陳安腳下生了風似的,以至于小秋都攆不上了,“安安姐,那人誰呀?”
陳安的臉,白得嚇人,“別問!”
小秋閉了嘴,趕緊一拉陳安,不能再走了,前面是紅燈,而車如流水一般,從身邊噌噌駛過去,帶起一陣陣的寒風。
陸麗萍氣喘吁吁追上來,“安安,你聽我說。”
陳安一扭臉,冷冷的:“別說,什么都別說,你跟我說不著。有什么話,留著,盡管去跟陳部長說。”
陸麗萍臉色一白,陳德明?她對丈夫一直心存顧忌,而眼下瞞著丈夫,私下里干了這么一件大事,那是丈夫斷不能原諒的,可她,也顧不得了,哪怕是撕破了臉皮不做夫妻了,她也顧不得了。
她看著陳安,暗自咬了咬牙,一字一頓:“安安,你的骨髓,和然然配上了。”
陳安身體猛地一陡,“你胡說什么?”
陸麗萍又是近前半步,盯著她,仿佛這不是陳安,不是一個人,只是一具貼了簽的藥品,是救命良藥:“我沒胡說,協和的初步鑒定結果已經出來了,你和然然的骨髓吻合,我甚至帶了你們姐倆兒的血樣,去了紅十字血液中心做了鑒定,這不會有錯的。”
她的血樣?陳安腦中,象有幾匹馬在橫沖直撞,她哪里來的血樣給她?她怎么不記得?
“安安姐。”小秋不明所以,看著陳安越來越難看的臉,擔心極了,她扶住她手臂。
陸麗萍借機一步,也伸手抓住陳安的手腕,生怕她跑掉似的,轉臉卻對小秋鄭重說道:“我是安安的阿姨,是她爸爸的妻子。”

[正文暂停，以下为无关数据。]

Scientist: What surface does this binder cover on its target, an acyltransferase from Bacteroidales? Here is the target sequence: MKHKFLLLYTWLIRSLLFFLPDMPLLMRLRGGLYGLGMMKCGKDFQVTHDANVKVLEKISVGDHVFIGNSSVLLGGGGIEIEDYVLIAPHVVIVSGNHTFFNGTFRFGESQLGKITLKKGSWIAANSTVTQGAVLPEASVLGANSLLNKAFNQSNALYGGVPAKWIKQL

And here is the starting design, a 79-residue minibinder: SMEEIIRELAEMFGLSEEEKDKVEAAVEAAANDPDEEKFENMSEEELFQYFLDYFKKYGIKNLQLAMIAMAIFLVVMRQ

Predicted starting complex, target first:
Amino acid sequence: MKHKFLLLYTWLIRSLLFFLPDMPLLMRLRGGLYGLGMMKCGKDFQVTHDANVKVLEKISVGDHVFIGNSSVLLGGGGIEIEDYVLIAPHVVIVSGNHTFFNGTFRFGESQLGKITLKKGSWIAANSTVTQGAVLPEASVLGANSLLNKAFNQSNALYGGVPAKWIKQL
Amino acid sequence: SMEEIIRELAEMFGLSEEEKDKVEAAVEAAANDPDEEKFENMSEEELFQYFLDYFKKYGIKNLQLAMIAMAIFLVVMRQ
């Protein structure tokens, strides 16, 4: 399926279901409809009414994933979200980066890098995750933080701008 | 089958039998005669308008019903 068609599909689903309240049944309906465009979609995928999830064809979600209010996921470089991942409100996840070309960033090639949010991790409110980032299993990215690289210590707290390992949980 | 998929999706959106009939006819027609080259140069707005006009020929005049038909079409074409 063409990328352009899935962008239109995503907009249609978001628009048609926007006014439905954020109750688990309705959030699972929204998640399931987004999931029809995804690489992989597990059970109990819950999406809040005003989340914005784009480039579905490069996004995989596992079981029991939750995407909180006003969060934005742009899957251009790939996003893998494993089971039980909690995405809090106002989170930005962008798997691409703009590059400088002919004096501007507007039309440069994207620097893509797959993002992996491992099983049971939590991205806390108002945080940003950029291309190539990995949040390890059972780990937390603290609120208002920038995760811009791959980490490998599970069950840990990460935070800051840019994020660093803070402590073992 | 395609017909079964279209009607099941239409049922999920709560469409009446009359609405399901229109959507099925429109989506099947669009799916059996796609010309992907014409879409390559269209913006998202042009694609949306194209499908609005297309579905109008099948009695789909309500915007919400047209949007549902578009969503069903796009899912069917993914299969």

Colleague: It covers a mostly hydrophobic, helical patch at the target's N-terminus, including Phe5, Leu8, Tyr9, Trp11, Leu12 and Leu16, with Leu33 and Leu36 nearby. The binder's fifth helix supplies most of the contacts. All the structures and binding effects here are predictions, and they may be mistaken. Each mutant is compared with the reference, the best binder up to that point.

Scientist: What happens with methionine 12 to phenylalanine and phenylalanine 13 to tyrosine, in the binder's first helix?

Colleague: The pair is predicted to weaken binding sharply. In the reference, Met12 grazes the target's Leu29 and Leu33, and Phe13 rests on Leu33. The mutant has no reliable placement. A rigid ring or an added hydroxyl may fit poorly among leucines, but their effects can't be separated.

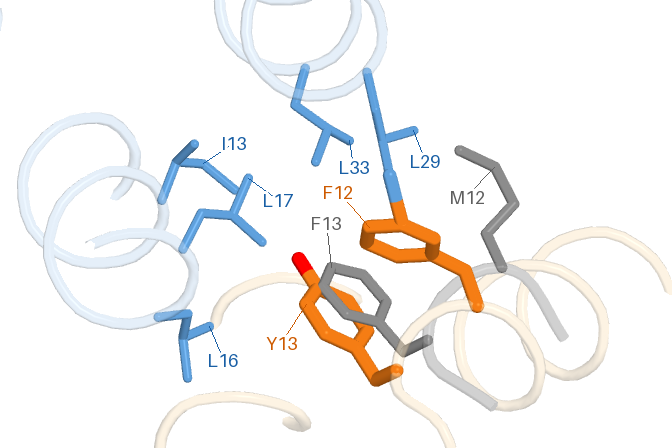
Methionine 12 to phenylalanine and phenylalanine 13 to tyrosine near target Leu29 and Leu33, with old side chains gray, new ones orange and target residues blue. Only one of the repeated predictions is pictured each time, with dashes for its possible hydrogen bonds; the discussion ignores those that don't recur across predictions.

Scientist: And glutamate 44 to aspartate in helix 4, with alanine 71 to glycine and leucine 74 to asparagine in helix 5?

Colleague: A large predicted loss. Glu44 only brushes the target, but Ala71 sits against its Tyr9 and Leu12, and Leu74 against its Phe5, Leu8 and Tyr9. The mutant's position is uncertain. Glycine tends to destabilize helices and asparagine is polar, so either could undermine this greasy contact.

小秋不由愣住了,安安姐的父母是離異的,這個,她知道的。這么說,眼前這位憔悴的漂亮的中年女人,是安安姐的后媽了?
她沒有松手,瞅著陳安。
陳安眼前仿佛是一圈又一圈的電波,讓她暈眩,她腦中仿佛也被凍住了似的,喃喃地說:“我不知道你在說什么。”
“安安,我快遞給你的鑒定報告,你該看到了吧?”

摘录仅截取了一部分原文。